Could you return every record below exactly as it stands, leaving out the pictures?

Entries taken from a collection:
-- Opening Marker --
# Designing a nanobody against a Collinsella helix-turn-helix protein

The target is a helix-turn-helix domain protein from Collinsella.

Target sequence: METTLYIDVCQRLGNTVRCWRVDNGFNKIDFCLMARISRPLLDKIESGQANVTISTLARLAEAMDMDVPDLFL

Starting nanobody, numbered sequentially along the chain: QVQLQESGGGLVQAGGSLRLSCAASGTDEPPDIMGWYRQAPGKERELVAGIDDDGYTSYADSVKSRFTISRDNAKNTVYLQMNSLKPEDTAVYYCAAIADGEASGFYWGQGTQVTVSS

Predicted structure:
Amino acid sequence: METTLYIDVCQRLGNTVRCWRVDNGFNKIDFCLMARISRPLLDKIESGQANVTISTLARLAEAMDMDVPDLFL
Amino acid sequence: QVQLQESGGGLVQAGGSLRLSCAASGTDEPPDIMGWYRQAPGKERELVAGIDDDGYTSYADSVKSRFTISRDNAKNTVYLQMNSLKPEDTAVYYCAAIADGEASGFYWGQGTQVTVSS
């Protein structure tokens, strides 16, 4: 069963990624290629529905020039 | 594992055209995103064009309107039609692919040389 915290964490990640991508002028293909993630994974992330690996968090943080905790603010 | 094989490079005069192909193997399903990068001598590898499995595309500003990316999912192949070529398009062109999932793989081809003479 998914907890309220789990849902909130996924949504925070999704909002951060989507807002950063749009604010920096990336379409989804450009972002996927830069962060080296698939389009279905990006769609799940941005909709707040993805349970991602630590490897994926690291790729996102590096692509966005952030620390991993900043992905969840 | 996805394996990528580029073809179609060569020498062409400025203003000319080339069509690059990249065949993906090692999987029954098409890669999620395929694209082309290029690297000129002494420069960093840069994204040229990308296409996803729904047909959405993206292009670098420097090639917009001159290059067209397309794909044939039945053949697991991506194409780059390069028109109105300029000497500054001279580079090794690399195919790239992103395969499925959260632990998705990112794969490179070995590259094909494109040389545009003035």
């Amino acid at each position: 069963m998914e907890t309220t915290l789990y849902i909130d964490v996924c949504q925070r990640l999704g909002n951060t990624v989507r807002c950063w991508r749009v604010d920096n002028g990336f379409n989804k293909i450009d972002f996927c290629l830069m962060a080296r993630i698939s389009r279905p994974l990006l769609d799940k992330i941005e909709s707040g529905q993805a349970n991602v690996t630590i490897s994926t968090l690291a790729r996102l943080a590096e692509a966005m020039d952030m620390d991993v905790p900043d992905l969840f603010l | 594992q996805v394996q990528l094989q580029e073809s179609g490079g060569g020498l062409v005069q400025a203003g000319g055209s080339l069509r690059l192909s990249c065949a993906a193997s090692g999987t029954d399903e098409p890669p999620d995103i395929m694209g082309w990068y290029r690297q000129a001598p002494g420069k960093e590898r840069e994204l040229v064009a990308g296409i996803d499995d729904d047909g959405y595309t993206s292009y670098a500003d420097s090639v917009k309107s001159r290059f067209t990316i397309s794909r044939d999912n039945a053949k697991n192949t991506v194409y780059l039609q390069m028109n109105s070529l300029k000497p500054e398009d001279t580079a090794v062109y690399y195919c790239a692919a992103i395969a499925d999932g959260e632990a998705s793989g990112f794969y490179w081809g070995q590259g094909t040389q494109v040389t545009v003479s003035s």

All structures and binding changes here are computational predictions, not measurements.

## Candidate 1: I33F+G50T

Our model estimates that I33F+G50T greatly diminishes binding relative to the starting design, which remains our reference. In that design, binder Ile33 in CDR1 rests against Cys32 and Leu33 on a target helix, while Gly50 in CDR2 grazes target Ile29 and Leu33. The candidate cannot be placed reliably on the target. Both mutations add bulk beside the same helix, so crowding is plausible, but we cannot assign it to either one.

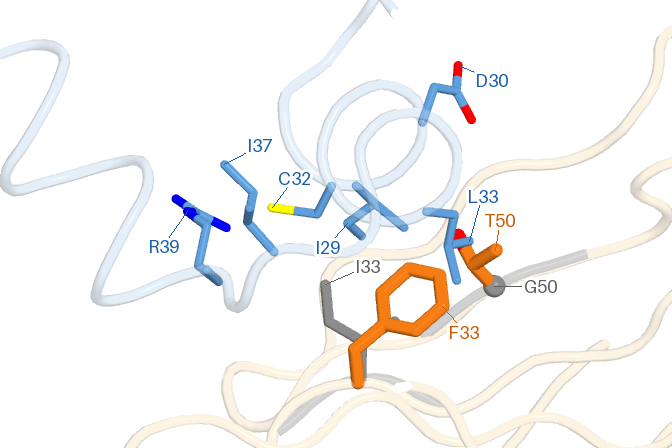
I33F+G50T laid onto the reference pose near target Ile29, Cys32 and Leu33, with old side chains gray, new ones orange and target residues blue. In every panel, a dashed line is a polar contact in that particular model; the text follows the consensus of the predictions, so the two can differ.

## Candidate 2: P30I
-- Closing Marker --
Your solution =
# Designing a nanobody against a Collinsella helix-turn-helix protein

The target is a helix-turn-helix domain protein from Collinsella.

Target sequence: METTLYIDVCQRLGNTVRCWRVDNGFNKIDFCLMARISRPLLDKIESGQANVTISTLARLAEAMDMDVPDLFL

Starting nanobody, numbered sequentially along the chain: QVQLQESGGGLVQAGGSLRLSCAASGTDEPPDIMGWYRQAPGKERELVAGIDDDGYTSYADSVKSRFTISRDNAKNTVYLQMNSLKPEDTAVYYCAAIADGEASGFYWGQGTQVTVSS

Predicted structure:
Amino acid sequence: METTLYIDVCQRLGNTVRCWRVDNGFNKIDFCLMARISRPLLDKIESGQANVTISTLARLAEAMDMDVPDLFL
Amino acid sequence: QVQLQESGGGLVQAGGSLRLSCAASGTDEPPDIMGWYRQAPGKERELVAGIDDDGYTSYADSVKSRFTISRDNAKNTVYLQMNSLKPEDTAVYYCAAIADGEASGFYWGQGTQVTVSS
């Protein structure tokens, strides 16, 4: 069963990624290629529905020039 | 594992055209995103064009309107039609692919040389 915290964490990640991508002028293909993630994974992330690996968090943080905790603010 | 094989490079005069192909193997399903990068001598590898499995595309500003990316999912192949070529398009062109999932793989081809003479 998914907890309220789990849902909130996924949504925070999704909002951060989507807002950063749009604010920096990336379409989804450009972002996927830069962060080296698939389009279905990006769609799940941005909709707040993805349970991602630590490897994926690291790729996102590096692509966005952030620390991993900043992905969840 | 996805394996990528580029073809179609060569020498062409400025203003000319080339069509690059990249065949993906090692999987029954098409890669999620395929694209082309290029690297000129002494420069960093840069994204040229990308296409996803729904047909959405993206292009670098420097090639917009001159290059067209397309794909044939039945053949697991991506194409780059390069028109109105300029000497500054001279580079090794690399195919790239992103395969499925959260632990998705990112794969490179070995590259094909494109040389545009003035």
């Amino acid at each position: 069963m998914e907890t309220t915290l789990y849902i909130d964490v996924c949504q925070r990640l999704g909002n951060t990624v989507r807002c950063w991508r749009v604010d920096n002028g990336f379409n989804k293909i450009d972002f996927c290629l830069m962060a080296r993630i698939s389009r279905p994974l990006l769609d799940k992330i941005e909709s707040g529905q993805a349970n991602v690996t630590i490897s994926t968090l690291a790729r996102l943080a590096e692509a966005m020039d952030m620390d991993v905790p900043d992905l969840f603010l | 594992q996805v394996q990528l094989q580029e073809s179609g490079g060569g020498l062409v005069q400025a203003g000319g055209s080339l069509r690059l192909s990249c065949a993906a193997s090692g999987t029954d399903e098409p890669p999620d995103i395929m694209g082309w990068y290029r690297q000129a001598p002494g420069k960093e590898r840069e994204l040229v064009a990308g296409i996803d499995d729904d047909g959405y595309t993206s292009y670098a500003d420097s090639v917009k309107s001159r290059f067209t990316i397309s794909r044939d999912n039945a053949k697991n192949t991506v194409y780059l039609q390069m028109n109105s070529l300029k000497p500054e398009d001279t580079a090794v062109y690399y195919c790239a692919a992103i395969a499925d999932g959260e632990a998705s793989g990112f794969y490179w081809g070995q590259g094909t040389q494109v040389t545009v003479s003035s």

All structures and binding changes here are computational predictions, not measurements.

## Candidate 1: I33F+G50T

Our model estimates that I33F+G50T greatly diminishes binding relative to the starting design, which remains our reference. In that design, binder Ile33 in CDR1 rests against Cys32 and Leu33 on a target helix, while Gly50 in CDR2 grazes target Ile29 and Leu33. The candidate cannot be placed reliably on the target. Both mutations add bulk beside the same helix, so crowding is plausible, but we cannot assign it to either one.

I33F+G50T laid onto the reference pose near target Ile29, Cys32 and Leu33, with old side chains gray, new ones orange and target residues blue. In every panel, a dashed line is a polar contact in that particular model; the text follows the consensus of the predictions, so the two can differ.

## Candidate 2: P30I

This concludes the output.